Comment author: Lumifer 16 March 2014 06:16:51PM 2 points [-]

But rationality means your decisions should be as close as possible to the decisions you would make if you had infinite time and information.

However you can not know what decisions you would make if you had infinite time and information. You can make guesses based on your ideas of convergence, but that's about it.

Comment author: Squark 17 March 2014 07:47:12PM -2 points [-]

A Bayesian never "knows" anything. She can only compute probabilities and expectation values.

Comment author: Lumifer 17 March 2014 08:15:55PM *  1 point [-]

Can she compute probabilities and expectation values with respect to decisions she would make if she had infinite time and information?

Comment author: Squark 19 March 2014 07:49:30PM 0 points [-]

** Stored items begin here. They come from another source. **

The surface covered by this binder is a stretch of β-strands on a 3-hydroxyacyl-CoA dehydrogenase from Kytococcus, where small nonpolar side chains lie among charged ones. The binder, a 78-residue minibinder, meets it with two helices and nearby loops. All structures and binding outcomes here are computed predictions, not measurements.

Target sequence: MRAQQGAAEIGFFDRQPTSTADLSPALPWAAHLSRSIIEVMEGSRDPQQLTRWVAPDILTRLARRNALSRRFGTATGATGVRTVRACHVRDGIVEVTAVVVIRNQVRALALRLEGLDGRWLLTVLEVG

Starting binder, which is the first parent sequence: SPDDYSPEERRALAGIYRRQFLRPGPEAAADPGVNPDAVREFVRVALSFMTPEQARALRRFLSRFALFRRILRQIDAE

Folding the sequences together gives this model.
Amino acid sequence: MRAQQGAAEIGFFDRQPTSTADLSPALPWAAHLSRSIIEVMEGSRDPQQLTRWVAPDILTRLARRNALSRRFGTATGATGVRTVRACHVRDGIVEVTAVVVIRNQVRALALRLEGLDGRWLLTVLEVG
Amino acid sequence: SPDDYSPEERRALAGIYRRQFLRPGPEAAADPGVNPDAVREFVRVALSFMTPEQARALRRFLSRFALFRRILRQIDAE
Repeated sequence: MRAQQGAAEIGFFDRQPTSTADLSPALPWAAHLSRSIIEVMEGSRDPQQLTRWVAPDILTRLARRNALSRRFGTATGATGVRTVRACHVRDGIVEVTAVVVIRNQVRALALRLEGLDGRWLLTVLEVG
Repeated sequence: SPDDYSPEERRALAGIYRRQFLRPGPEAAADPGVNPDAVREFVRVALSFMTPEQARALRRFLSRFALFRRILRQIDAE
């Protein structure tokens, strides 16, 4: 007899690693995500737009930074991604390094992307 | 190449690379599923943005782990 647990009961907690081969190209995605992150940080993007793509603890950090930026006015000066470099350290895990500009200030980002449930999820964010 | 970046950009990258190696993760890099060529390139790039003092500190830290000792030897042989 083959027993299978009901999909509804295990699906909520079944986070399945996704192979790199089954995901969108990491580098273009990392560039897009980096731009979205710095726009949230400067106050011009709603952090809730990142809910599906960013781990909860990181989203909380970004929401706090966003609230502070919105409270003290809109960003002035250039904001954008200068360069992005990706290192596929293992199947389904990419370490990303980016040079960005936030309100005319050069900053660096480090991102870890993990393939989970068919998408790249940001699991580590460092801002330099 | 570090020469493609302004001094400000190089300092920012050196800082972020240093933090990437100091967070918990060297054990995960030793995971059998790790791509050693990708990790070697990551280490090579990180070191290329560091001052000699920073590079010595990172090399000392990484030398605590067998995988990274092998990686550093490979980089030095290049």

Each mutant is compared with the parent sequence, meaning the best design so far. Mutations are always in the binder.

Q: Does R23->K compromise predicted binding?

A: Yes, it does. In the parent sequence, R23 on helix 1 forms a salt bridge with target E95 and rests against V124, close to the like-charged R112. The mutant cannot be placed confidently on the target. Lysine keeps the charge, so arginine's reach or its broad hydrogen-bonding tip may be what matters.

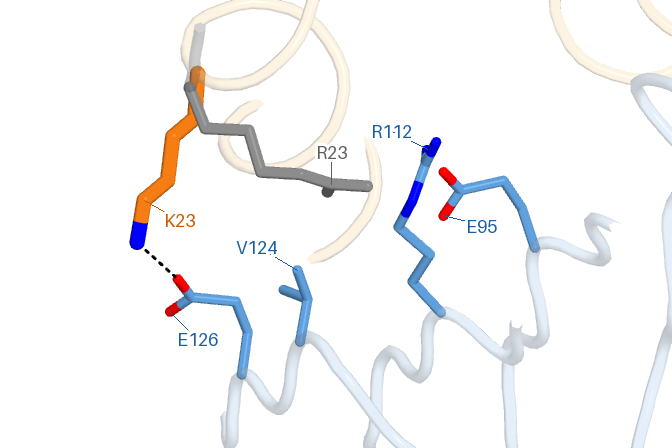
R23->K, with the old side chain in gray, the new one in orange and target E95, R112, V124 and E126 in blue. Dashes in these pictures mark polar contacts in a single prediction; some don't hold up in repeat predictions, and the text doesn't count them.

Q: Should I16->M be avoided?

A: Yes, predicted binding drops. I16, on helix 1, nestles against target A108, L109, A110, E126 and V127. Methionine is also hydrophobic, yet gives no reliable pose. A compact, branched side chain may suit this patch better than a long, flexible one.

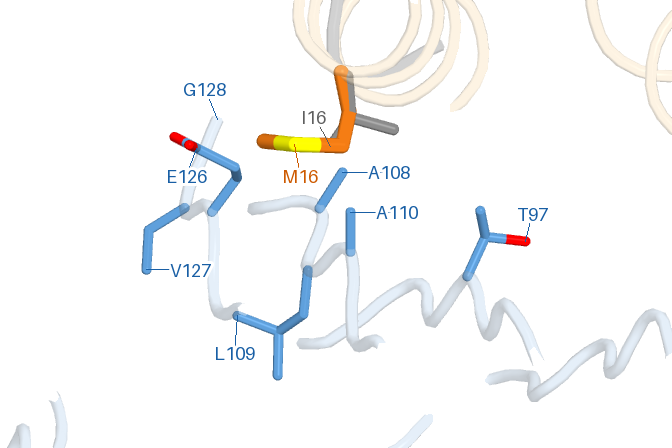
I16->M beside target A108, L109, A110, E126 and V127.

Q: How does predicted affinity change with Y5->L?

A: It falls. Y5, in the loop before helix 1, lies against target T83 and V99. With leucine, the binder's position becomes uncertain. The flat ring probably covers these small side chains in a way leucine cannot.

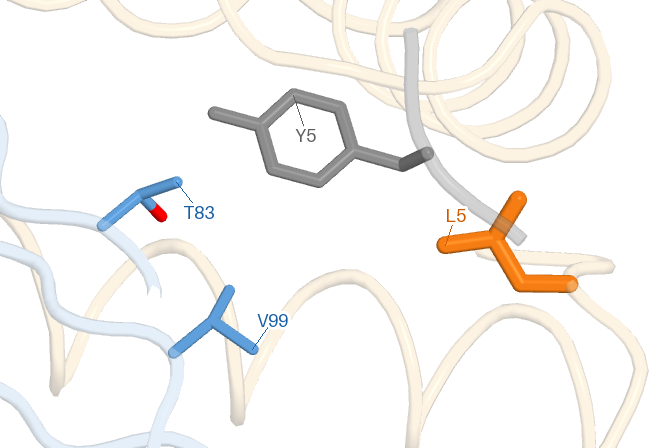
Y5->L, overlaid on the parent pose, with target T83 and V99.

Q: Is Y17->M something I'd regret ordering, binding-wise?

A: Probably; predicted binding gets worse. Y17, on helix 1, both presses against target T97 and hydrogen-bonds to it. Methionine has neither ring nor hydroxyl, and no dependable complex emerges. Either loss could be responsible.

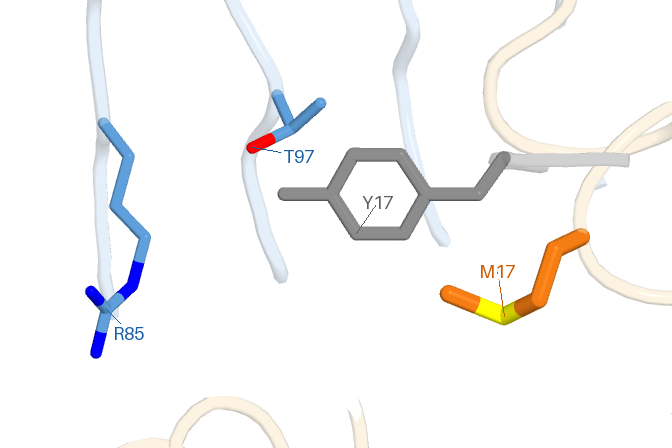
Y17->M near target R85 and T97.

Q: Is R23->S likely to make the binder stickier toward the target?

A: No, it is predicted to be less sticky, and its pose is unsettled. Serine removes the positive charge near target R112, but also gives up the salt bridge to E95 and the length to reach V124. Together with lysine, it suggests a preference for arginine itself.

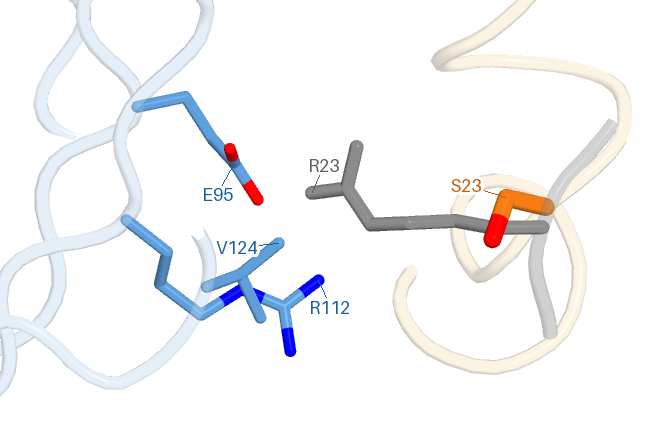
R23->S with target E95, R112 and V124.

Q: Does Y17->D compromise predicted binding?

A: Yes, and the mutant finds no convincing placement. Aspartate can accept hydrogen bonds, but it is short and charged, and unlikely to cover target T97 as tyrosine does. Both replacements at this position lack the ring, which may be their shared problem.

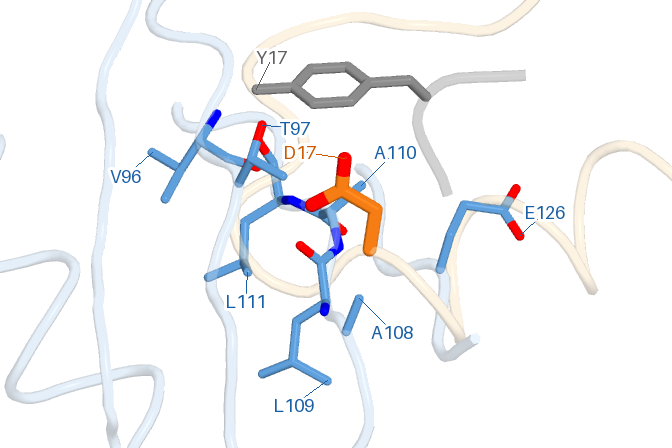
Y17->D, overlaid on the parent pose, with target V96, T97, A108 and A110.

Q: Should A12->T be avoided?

I think it should be possible to compute probabilities and expectation values of absolutely anything. However to put it on a sound mathematical basis we need a theory of logical uncertainty.

Comment author: Lumifer 19 March 2014 08:08:07PM 0 points [-]

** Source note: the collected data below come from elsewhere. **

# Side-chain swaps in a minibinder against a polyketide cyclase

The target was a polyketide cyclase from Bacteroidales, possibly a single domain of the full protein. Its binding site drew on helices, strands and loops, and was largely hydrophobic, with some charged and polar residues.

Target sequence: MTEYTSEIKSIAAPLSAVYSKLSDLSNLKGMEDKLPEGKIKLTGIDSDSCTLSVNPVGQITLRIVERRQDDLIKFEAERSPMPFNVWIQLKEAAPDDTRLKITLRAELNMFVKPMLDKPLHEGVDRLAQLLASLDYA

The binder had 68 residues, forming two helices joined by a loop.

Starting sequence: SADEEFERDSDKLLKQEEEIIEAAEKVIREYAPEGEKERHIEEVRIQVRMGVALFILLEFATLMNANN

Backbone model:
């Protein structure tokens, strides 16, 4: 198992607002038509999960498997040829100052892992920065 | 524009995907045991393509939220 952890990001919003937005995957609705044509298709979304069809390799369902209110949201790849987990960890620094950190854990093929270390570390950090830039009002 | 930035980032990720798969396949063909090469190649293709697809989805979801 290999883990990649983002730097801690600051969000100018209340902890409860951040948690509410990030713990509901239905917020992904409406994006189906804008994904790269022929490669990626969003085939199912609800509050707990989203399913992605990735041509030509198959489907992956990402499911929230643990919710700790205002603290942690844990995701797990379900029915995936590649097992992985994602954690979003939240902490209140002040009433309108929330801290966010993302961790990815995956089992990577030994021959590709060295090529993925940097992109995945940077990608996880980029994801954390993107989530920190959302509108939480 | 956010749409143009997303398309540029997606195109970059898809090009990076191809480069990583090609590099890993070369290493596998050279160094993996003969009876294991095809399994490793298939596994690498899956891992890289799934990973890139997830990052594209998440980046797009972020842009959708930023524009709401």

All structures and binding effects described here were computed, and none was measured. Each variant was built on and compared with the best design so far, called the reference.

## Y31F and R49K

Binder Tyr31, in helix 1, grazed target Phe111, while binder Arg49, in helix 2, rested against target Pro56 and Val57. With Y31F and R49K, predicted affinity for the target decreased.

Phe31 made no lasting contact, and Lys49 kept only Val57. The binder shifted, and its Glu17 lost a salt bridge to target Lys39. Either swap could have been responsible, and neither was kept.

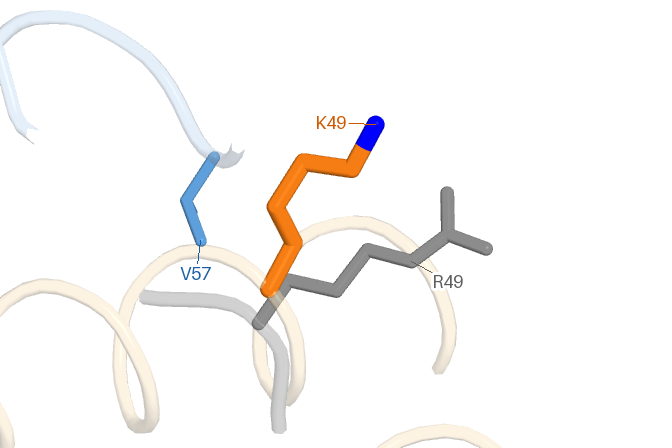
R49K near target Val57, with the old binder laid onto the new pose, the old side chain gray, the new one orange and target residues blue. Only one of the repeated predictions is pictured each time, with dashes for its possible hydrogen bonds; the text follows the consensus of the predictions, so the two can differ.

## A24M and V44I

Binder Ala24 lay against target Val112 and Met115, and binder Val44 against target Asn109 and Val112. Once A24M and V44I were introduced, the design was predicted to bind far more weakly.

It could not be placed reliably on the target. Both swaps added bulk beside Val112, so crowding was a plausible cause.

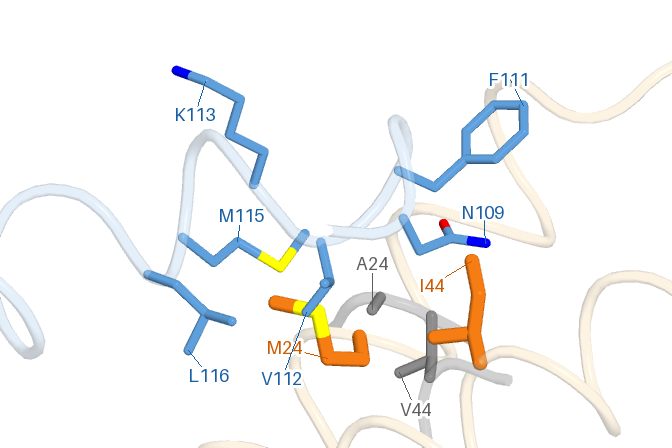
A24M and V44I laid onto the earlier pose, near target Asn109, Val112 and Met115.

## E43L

I think it should be possible to compute probabilities and expectation values of absolutely anything.

On the basis of what do you think so? And what entity will be doing the computing?

Comment author: Squark 21 March 2014 08:09:31AM *  0 points [-]

I think so because conceptually a Bayesian expectation value is your "best effort" to estimate something. Since you can always do your "best effort" you can always compute the expectation value. Of course, for this to fully make sense we must take computing resource limits into account. So we need a theory of probability with limited computing resources aka a theory of logical uncertainty.

Comment author: Lumifer 21 March 2014 02:31:05PM 0 points [-]

conceptually a Bayesian expectation value is your "best effort" to estimate something.

Not quite. Conceptually a Bayesian expectation is your attempt to rationally quantify your beliefs which may or may not involve best efforts. That requires these beliefs to exist. I don't see why it isn't possible to have no beliefs with regard to some topic.

Since you can always do your "best effort" you can always compute the expectation value.

That's not very meaningful. You can always output some number, but so what? If you have no information you have no information and your number is going to be bogus.